Task to carry out = Copy the lines exactly as they appear, starting with the first line of the records and ending with the line that contains "A glutamate on".

(Excerpts from a dataset)
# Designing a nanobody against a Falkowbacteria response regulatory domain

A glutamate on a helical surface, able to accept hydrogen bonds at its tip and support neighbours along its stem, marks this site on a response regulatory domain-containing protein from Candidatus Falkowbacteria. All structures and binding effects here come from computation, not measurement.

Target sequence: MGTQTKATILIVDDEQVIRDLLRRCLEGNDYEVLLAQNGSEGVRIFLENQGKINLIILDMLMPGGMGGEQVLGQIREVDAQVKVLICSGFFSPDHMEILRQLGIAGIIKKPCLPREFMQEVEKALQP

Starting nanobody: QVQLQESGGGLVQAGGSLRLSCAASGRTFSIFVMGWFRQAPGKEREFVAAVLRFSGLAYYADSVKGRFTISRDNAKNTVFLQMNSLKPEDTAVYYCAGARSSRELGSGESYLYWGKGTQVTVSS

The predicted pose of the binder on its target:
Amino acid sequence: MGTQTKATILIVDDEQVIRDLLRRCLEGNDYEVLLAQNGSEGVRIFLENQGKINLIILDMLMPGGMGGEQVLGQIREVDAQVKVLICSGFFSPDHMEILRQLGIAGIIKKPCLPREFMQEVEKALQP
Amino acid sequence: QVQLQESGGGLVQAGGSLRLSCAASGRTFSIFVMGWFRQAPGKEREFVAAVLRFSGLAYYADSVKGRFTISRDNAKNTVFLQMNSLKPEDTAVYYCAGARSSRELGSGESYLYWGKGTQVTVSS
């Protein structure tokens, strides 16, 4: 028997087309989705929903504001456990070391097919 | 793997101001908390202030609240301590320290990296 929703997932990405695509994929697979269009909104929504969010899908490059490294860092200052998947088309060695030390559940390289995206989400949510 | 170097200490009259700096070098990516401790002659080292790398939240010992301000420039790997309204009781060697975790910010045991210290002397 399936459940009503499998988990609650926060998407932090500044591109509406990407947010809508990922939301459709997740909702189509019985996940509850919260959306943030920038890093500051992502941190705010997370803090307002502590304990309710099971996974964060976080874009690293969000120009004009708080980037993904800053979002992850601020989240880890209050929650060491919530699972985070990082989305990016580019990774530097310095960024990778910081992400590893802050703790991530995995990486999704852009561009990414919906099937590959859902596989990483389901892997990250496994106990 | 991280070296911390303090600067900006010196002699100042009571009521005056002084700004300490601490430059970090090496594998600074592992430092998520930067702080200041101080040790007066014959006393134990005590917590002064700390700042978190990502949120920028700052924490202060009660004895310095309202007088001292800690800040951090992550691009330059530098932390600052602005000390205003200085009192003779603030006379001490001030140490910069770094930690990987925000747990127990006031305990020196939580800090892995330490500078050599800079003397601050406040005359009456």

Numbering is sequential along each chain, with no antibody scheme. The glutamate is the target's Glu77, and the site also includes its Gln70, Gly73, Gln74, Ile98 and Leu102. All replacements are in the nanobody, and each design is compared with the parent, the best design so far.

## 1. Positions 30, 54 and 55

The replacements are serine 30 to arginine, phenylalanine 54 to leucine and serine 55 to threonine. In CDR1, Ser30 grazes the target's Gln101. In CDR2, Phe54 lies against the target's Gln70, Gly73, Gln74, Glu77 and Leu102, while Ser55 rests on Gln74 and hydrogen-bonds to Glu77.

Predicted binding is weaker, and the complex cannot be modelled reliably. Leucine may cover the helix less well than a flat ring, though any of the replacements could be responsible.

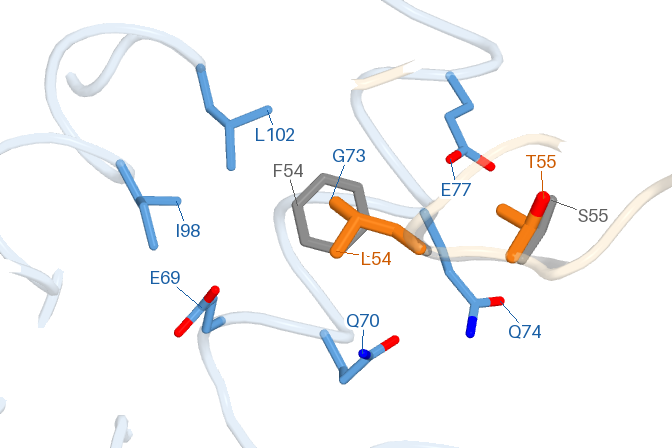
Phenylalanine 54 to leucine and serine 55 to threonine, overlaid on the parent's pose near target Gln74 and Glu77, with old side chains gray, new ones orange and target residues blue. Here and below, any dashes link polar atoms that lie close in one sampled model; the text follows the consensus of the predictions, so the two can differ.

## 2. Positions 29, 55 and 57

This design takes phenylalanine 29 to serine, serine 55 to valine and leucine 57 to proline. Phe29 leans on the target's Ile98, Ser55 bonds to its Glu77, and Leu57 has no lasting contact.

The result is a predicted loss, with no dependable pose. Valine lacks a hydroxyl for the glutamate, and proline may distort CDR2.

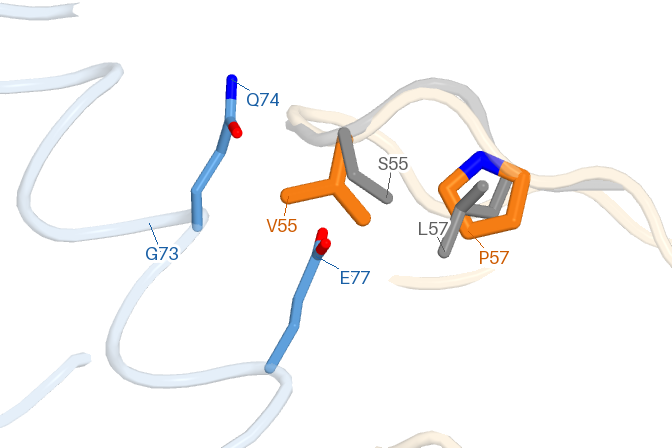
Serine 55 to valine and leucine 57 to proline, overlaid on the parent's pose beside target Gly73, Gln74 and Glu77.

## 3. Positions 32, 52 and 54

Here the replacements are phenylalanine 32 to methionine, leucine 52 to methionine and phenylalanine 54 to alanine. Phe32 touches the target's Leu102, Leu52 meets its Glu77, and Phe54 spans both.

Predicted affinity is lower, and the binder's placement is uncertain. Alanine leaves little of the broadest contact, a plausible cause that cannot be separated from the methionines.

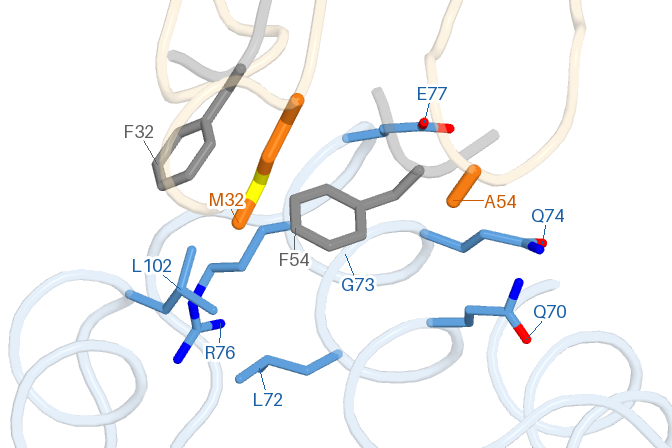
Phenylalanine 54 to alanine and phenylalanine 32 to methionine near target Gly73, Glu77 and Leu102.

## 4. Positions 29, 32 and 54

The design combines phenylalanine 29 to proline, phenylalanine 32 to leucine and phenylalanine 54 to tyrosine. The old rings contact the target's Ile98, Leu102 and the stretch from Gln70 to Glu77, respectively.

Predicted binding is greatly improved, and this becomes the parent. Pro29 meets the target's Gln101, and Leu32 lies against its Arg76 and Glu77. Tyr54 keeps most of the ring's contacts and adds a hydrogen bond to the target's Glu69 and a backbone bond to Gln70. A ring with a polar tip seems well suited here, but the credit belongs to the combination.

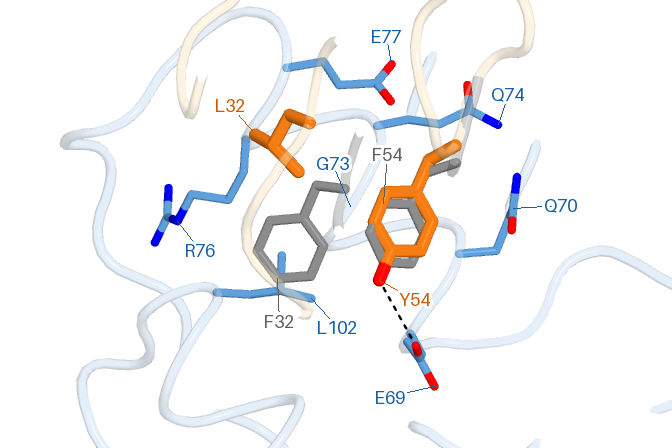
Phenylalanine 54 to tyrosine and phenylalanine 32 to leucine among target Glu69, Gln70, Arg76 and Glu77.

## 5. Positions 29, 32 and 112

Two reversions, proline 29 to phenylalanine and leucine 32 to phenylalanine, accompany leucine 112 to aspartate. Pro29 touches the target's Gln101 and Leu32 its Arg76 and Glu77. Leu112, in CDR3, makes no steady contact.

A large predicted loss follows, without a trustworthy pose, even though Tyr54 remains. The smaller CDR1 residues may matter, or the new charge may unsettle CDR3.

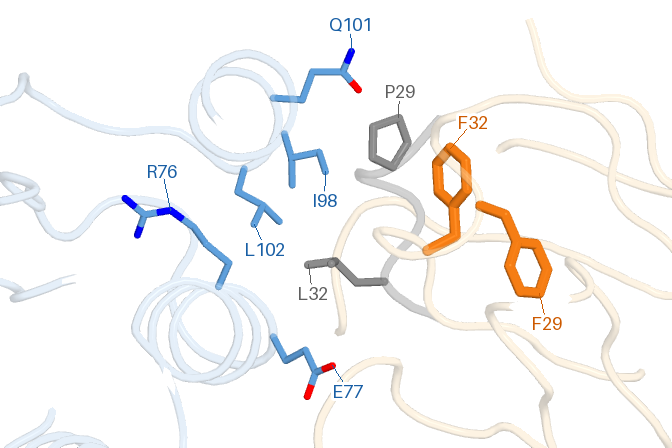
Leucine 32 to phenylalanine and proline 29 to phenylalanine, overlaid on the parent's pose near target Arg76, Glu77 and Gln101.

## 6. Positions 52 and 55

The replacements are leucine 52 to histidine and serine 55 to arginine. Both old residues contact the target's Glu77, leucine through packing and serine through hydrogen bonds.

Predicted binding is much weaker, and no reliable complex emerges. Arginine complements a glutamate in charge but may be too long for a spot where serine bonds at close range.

Task output =
# Designing a nanobody against a Falkowbacteria response regulatory domain

A glutamate on a helical surface, able to accept hydrogen bonds at its tip and support neighbours along its stem, marks this site on a response regulatory domain-containing protein from Candidatus Falkowbacteria. All structures and binding effects here come from computation, not measurement.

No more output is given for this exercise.